YOUR OBJECTIVE: Look through the entries below for the string "contacts", and copy each line where it is found.

Extracted data entries:
####################

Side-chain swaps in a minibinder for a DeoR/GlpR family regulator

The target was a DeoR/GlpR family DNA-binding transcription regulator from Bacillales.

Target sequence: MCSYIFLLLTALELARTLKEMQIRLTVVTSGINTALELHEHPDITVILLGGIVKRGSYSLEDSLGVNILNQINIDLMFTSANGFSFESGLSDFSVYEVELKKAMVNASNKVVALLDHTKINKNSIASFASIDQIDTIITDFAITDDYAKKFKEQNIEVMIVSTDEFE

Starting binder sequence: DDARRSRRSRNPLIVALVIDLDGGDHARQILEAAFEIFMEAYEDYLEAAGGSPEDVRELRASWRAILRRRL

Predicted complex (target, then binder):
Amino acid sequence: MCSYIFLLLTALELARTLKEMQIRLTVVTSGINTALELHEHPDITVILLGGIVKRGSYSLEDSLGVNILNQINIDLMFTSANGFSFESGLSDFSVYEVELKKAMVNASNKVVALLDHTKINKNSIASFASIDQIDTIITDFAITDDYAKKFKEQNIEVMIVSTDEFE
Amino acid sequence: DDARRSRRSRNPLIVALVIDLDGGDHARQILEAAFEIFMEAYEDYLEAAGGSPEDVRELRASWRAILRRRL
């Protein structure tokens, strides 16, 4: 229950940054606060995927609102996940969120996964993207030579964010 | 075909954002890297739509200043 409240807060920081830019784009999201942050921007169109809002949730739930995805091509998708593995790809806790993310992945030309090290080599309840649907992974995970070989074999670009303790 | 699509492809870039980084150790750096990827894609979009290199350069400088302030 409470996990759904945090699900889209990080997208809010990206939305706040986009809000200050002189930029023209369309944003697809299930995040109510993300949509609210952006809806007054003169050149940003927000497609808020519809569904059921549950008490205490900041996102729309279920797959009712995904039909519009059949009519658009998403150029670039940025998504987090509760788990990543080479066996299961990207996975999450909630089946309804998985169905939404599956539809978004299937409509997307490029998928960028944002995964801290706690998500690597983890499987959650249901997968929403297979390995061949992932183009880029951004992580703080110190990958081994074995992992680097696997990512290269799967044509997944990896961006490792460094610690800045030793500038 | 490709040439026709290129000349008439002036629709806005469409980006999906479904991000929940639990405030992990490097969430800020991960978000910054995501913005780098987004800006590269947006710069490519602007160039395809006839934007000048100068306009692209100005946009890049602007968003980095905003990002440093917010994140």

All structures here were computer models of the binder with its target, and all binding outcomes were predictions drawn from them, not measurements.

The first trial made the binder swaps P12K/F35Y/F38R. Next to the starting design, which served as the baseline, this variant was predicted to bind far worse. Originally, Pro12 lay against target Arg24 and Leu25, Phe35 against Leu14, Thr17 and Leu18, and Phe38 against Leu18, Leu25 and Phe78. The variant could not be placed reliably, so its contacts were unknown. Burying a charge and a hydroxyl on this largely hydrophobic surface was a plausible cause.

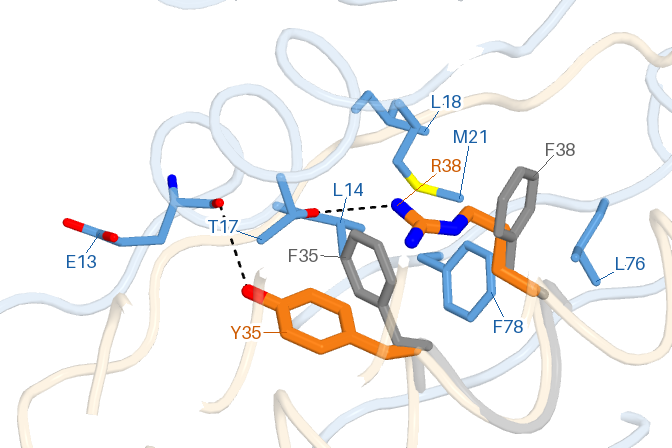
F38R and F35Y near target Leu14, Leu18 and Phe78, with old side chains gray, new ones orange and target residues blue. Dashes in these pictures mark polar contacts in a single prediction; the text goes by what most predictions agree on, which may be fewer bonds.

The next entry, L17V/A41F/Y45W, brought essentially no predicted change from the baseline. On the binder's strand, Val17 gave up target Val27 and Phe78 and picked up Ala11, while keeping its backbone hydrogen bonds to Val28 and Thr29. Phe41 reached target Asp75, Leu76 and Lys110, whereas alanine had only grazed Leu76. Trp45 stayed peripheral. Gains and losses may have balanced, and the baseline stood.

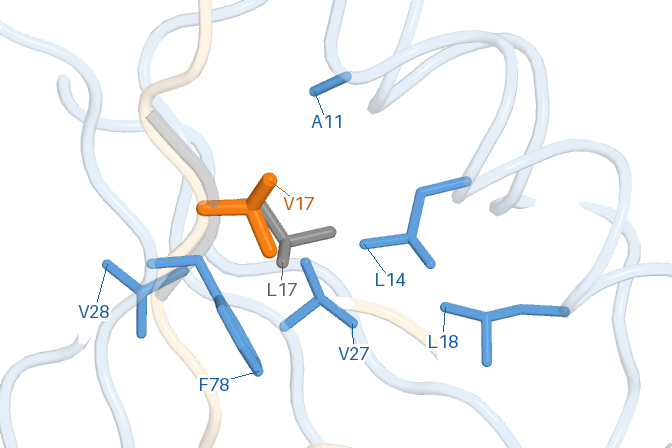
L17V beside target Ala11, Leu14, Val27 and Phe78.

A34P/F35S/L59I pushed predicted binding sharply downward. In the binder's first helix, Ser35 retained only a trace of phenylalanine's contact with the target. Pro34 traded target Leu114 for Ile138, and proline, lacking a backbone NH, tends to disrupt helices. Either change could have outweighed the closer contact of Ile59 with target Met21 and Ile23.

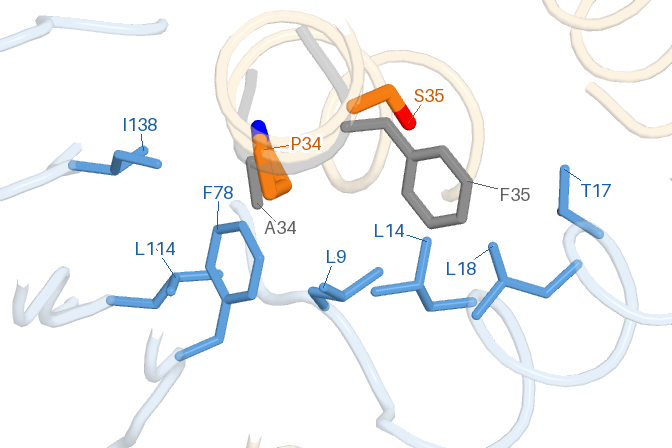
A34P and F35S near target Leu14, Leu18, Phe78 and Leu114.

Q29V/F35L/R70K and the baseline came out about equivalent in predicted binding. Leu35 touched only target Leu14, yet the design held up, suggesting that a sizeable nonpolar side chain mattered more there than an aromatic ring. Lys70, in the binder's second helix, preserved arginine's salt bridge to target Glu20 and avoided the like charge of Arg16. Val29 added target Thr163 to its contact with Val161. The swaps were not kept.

####################

RESULT FOR THIS TASK:
The first trial made the binder swaps P12K/F35Y/F38R. Next to the starting design, which served as the baseline, this variant was predicted to bind far worse. Originally, Pro12 lay against target Arg24 and Leu25, Phe35 against Leu14, Thr17 and Leu18, and Phe38 against Leu18, Leu25 and Phe78. The variant could not be placed reliably, so its contacts were unknown. Burying a charge and a hydroxyl on this largely hydrophobic surface was a plausible cause.
F38R and F35Y near target Leu14, Leu18 and Phe78, with old side chains gray, new ones orange and target residues blue. Dashes in these pictures mark polar contacts in a single prediction; the text goes by what most predictions agree on, which may be fewer bonds.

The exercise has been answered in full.